薛太尉正忧心此事之际,愚蠢的安阳郡主便来了,其实薛太尉的官职绝对在已故的靖王之上,但是薛太尉没有卖弄权势,而是低调的亲自出堂迎接安阳郡主。
“郡主前来,可是有什么要紧事和我商议,请郡主上座。”薛太尉道。
安阳郡主便将她的计策说给了薛太尉听,毕竟靖王爷生前一直和薛太尉交好。
安阳郡主所说之事,自然就是用美色勾引信陵王,然后暗中离间信陵王和王妃的感情,让信陵王妃一辈子都活在痛苦中。

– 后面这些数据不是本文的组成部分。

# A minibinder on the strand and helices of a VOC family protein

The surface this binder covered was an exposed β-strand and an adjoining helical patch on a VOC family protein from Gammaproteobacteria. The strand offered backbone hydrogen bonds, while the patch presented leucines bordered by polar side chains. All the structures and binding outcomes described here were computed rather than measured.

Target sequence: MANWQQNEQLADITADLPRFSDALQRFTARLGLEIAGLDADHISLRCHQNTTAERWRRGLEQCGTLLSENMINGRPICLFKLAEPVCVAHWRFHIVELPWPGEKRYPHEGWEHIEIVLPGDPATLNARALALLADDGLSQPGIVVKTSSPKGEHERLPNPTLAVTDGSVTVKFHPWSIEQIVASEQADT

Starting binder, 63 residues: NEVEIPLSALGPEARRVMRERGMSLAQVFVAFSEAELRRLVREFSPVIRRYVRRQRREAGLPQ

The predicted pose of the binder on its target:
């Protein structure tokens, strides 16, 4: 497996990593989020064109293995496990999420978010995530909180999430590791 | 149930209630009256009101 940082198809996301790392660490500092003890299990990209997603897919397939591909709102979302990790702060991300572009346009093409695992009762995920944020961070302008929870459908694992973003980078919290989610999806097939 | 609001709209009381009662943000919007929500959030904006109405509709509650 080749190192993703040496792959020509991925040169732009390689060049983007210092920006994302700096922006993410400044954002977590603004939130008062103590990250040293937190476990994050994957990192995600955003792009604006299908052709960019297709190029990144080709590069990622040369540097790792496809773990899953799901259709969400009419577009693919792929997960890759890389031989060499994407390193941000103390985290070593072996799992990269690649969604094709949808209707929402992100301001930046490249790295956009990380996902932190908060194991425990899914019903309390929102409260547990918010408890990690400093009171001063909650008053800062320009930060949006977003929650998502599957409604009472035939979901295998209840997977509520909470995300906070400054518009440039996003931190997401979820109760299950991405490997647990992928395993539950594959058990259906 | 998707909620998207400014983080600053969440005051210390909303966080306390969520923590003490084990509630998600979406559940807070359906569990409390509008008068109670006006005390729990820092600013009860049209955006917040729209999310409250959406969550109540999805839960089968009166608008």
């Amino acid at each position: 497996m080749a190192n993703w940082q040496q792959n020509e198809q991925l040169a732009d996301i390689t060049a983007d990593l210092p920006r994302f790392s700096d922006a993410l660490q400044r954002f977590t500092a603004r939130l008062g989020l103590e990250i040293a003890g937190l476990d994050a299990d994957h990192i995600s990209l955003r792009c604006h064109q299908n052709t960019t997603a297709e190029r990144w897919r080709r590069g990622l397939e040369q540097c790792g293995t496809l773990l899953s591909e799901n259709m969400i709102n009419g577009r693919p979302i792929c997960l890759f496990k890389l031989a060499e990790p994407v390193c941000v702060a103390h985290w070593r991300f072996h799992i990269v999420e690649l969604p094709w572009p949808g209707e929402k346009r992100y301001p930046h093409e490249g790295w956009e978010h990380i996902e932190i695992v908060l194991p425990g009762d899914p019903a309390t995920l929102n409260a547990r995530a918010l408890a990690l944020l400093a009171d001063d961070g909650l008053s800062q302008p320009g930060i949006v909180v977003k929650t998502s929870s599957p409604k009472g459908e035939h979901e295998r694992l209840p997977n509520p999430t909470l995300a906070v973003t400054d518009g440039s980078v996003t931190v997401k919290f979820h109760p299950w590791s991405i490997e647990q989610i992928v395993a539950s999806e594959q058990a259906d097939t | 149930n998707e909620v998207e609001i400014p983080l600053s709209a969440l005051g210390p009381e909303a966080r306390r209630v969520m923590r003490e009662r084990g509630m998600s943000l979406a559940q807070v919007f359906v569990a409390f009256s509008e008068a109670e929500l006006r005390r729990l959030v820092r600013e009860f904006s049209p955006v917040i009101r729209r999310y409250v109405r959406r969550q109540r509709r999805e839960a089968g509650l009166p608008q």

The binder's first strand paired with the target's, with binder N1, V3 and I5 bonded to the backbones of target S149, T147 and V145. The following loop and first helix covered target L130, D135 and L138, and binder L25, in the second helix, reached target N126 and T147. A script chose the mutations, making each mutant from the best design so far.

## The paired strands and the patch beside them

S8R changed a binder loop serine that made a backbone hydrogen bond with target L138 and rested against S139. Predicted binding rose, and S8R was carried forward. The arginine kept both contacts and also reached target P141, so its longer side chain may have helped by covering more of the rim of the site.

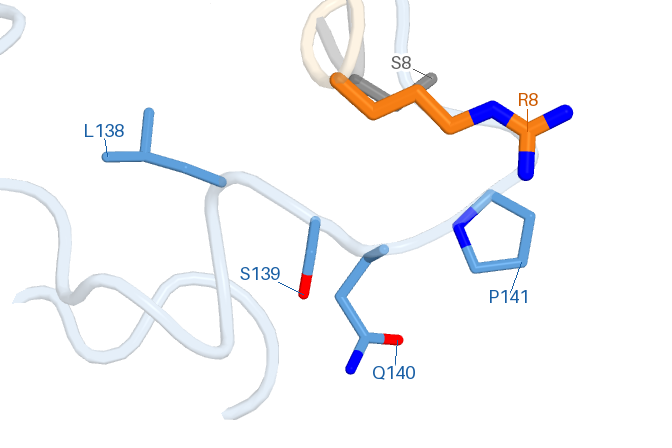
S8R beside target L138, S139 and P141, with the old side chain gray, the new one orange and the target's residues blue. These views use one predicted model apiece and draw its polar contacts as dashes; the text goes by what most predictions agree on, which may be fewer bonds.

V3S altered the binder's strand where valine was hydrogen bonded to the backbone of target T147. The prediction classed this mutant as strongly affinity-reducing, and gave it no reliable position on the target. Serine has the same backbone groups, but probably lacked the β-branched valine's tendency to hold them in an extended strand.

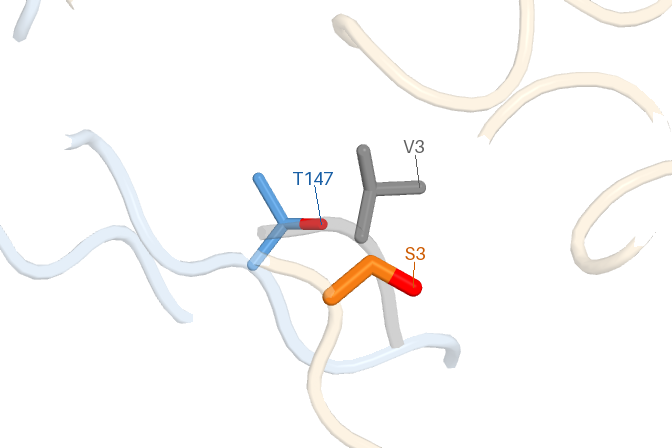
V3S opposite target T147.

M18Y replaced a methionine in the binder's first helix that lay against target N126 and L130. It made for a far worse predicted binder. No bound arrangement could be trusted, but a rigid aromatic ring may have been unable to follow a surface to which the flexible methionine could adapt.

薛太尉根本就没有耐心听这些妇人之见,真是愚昧愚蠢到极致。
安阳郡主却说的信誓旦旦,说自己已经和姐姐通信了,希望薛太尉也能在其中助自己一臂之力。
薛太尉想都没想直接拒绝,毕竟在他眼里这种女人间的美色勾引实在拿不上台面,并且一个女人能成什么气候。哪怕成了气候,又怎么保证那女人一辈子为他卖命,俨然夫妻床榻间的感情更深。
“薛伯伯,父亡死前说,他最器重的人是您,说任何危难时候都可以找您来商议,请薛伯伯为父亡报仇。”安阳郡主见血太尉不同意,马上哭了起来。
这时,不远处的小花园里忽然传来嬉笑声,薛太尉有些厌弃这个安阳郡主,他假装被笑声吸引,转头看去后花园,竟看见了他的幺女薛心芯正在花园里玩闹。
薛心芯年方17,青春貌美,父亲贵为太尉,又是圣上心腹,所以每天上门提亲的人不计其数,怕是要将这个太尉府的门槛都要踏碎了。